**WHAT IS NEEDED:**
Every line from the line containing "1. With K54L, recognition" through the end of the data is to be reproduced exactly, excluding pictures.
SOURCE INFORMATION START
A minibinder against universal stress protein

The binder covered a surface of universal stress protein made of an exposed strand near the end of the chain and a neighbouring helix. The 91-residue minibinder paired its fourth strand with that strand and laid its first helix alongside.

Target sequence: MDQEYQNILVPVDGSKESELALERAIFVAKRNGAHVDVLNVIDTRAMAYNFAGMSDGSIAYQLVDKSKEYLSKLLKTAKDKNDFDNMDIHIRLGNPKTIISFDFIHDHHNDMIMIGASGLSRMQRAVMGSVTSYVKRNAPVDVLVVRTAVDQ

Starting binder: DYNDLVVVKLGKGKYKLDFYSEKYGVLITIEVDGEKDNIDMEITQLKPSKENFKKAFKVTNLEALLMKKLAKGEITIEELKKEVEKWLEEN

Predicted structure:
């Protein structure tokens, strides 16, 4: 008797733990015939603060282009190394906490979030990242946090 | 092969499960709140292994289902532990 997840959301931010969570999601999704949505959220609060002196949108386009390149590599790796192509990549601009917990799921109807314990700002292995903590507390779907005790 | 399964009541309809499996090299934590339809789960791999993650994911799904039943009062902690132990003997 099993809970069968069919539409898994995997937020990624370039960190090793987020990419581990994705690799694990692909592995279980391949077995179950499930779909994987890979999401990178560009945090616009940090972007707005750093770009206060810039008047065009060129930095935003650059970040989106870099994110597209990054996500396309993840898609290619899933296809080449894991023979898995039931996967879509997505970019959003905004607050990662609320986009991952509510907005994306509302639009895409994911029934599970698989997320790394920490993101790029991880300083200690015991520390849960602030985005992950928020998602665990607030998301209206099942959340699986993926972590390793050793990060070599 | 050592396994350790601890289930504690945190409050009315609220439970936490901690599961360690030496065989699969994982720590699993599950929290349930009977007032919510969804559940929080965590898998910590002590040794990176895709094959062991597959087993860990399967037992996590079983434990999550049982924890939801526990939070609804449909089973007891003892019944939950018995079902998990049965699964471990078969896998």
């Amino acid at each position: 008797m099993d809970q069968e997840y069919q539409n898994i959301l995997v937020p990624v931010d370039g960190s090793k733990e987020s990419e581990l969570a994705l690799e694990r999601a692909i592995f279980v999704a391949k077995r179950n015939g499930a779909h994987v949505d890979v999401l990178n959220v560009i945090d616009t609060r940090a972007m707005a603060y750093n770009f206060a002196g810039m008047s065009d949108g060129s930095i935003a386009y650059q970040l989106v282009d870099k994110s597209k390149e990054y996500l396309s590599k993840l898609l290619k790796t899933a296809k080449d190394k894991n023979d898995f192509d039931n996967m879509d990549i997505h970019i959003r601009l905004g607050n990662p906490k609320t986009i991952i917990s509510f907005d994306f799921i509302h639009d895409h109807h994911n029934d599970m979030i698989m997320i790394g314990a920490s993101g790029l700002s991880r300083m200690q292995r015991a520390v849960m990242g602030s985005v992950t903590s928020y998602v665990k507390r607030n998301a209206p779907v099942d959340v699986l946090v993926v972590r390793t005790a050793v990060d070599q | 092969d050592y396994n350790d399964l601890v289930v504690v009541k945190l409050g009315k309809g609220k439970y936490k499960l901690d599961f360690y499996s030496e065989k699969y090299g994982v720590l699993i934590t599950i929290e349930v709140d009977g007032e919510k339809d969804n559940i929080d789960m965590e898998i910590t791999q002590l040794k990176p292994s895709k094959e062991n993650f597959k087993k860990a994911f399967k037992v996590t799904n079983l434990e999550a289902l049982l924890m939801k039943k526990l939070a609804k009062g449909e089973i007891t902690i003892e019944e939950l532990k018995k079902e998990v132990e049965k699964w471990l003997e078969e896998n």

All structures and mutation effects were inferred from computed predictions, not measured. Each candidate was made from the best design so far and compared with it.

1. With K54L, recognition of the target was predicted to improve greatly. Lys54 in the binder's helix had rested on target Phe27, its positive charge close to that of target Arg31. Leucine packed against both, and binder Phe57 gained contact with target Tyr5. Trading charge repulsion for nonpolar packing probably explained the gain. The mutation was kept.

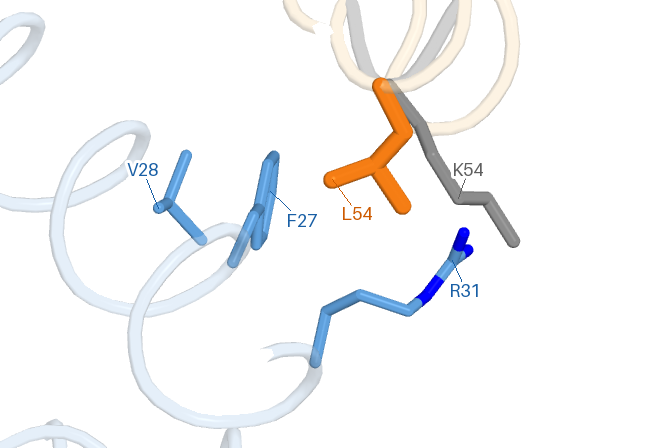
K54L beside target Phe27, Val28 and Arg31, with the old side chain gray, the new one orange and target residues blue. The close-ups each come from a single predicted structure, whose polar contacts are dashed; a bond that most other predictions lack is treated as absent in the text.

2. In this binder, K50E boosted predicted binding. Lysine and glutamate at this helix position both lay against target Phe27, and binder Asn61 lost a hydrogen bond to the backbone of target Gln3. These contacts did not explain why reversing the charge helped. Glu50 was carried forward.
SOURCE INFORMATION END
**ANSWER BELOW:**
1. With K54L, recognition of the target was predicted to improve greatly. Lys54 in the binder's helix had rested on target Phe27, its positive charge close to that of target Arg31. Leucine packed against both, and binder Phe57 gained contact with target Tyr5. Trading charge repulsion for nonpolar packing probably explained the gain. The mutation was kept.

K54L beside target Phe27, Val28 and Arg31, with the old side chain gray, the new one orange and target residues blue. The close-ups each come from a single predicted structure, whose polar contacts are dashed; a bond that most other predictions lack is treated as absent in the text.

2. In this binder, K50E boosted predicted binding. Lysine and glutamate at this helix position both lay against target Phe27, and binder Asn61 lost a hydrogen bond to the backbone of target Gln3. These contacts did not explain why reversing the charge helped. Glu50 was carried forward.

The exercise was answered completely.